Since then, the vision (and stubbornness) of Claudio Tognoni and the entry into the game as consultants of Paolo Vizzari and Manuela Fissore, year after year has made this event the cult gastronomic event of the year. Journalists and foodies from all over the world, the best chefs from the five continents, the frontier of fine dining and a few glimpses of the future unfold for five days in Udine and its surroundings. Friuli caput mundi (gastronomic). Ein Prosit is different from all other food-related events. There are workshops and masterclasses here too, but no stage, no congress. The only stage is the one on which friendly musicians, with the permanent presence of the great percussionist Trilok Gurtu, take the stage from year to year. The focus is on dinners, where in a diabolical tetris the organisers manage to condense the best of international haute cuisine into a playful and always relaxed spirit.
For this 25th anniversary, the game has gone even bigger: 140 appointments over five days and more than ten dinners to choose from each evening, where the big names overlap in a whirlwind that will astound even the most avid gourmet. Bottura, Crippa, Romito, Uliassi, Niederkofler, Alajmo and many other Italians in the kitchen with Mauro Colagreco, Virgilio Martinez, Quique DaCosta, Yoshihiro Narisawa, Ana Ros and Bruno Verjus, to name but a few. After the controversy of recent months over the future of fine dining - does it still make sense? How will it evolve? - Udine from 16 to 20 October will be transformed into an open-air festival of contemporary gastronomy.
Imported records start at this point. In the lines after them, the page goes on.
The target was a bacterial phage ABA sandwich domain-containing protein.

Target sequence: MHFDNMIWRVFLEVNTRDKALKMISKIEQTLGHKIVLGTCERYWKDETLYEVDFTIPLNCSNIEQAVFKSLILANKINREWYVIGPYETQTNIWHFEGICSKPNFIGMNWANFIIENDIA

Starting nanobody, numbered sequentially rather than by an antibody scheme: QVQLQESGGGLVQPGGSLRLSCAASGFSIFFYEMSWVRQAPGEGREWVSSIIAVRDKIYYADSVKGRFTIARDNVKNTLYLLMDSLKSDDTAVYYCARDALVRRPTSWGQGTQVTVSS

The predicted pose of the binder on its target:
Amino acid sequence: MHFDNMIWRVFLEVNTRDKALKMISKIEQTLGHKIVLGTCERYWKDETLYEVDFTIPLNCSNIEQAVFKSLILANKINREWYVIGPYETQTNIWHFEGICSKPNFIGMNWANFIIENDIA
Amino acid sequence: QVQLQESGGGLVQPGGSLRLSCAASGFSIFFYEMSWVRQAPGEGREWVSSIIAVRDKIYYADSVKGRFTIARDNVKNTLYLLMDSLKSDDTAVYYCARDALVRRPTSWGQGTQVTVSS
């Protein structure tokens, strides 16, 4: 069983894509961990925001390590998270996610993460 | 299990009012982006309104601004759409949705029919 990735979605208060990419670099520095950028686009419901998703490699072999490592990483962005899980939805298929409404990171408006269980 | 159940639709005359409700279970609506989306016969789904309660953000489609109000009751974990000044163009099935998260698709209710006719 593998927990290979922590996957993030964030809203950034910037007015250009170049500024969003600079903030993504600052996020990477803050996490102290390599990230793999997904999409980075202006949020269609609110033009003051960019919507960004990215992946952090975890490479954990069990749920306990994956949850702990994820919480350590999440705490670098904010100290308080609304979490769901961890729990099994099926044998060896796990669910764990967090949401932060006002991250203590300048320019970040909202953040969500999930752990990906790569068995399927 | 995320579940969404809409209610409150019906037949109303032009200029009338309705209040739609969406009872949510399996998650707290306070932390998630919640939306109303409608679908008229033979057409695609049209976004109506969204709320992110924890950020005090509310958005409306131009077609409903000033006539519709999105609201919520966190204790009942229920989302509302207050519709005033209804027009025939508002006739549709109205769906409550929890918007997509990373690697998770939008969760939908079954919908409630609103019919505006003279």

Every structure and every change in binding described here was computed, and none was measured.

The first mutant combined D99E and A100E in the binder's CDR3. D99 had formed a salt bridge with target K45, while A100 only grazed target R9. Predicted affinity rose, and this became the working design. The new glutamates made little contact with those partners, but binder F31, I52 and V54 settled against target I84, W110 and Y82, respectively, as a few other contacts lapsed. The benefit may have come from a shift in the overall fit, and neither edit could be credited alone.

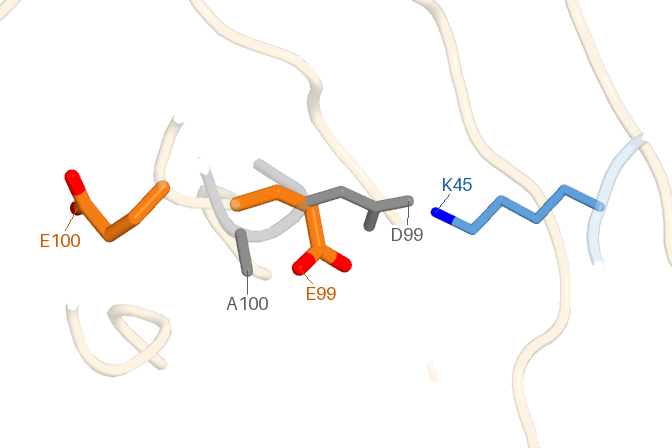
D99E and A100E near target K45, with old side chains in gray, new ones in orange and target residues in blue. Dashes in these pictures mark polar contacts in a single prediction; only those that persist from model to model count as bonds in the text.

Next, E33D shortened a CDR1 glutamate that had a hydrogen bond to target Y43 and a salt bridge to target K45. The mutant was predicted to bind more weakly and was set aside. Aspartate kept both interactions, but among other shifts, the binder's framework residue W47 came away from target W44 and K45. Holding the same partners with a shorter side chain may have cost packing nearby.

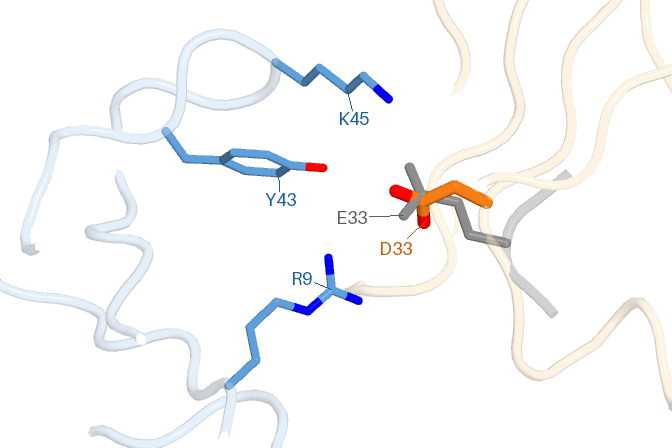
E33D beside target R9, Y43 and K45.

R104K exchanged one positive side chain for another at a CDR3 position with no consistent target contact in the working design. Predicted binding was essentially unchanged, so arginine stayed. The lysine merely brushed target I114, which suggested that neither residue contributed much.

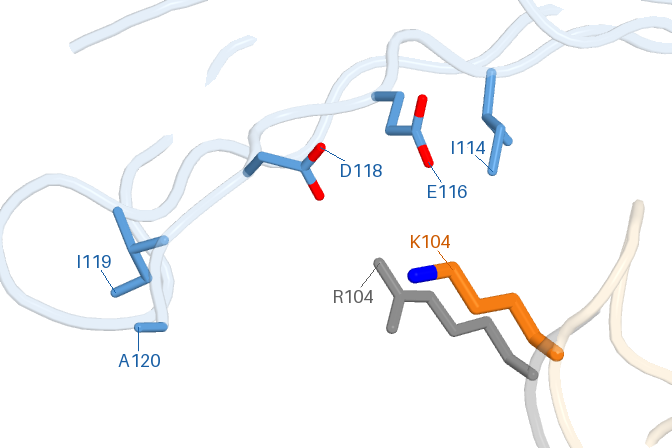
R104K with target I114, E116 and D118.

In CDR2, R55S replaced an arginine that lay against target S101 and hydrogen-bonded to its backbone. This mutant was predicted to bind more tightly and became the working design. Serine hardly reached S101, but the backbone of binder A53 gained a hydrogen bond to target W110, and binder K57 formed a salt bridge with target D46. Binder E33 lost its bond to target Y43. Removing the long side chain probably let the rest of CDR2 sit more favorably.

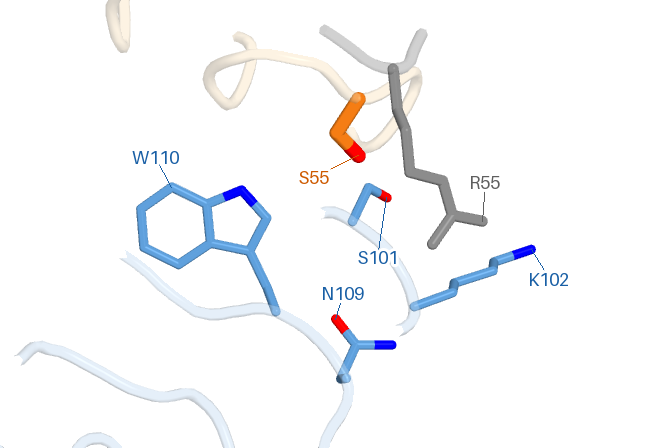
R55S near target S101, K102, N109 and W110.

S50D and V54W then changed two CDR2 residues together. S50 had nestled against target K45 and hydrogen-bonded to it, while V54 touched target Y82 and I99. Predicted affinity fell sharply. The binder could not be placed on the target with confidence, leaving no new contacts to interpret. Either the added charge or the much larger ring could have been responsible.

Without ever taking itself too seriously, just look at the 'titles' of the dinners. "Other Worlds" will bring together two singular "altitudes": Pía Salazar and Alejandro Chamorro, creators of a cuisine of territory at the Nuema restaurant in the 2,850 metres of Quito, with Riccardo Camanini of Lido 84 in Gardone Riviera, the highest-ranking Italian chef in the 50 Best Restaurants list. "Bosphorus Thrilling Blues" will stage the daring cuisines of Turkish Maksut Askar and Alessandro Dal Degan. "Coming from the South, South" will feature Rodolfo Guzmán in the kitchen, extolling the ingredients of the Chilean sea, and Kobus Wan Der Merwe, committed to showcasing the indigenous raw materials of the South African coast. "Today's Wild, Tomorrow's Civil" showcases the Malaysian jungle in the dishes of Darren Teoh and the experiments of Riccardo Canella, with his long experience at Noma's Lab. "India, the real one" will be presented by Prateek Sadhu, who has returned to the Himalayan forests of his origins, where he has immersed his new restaurant, and Himanshu Saini, who practices it with philological creativity (pardon the oxymoron) in Dubai. Grand finale at the 'Feast of united embers, vol. 3', celebrating one of the possible futures of haute cuisine, which lives on the sparks of live fire.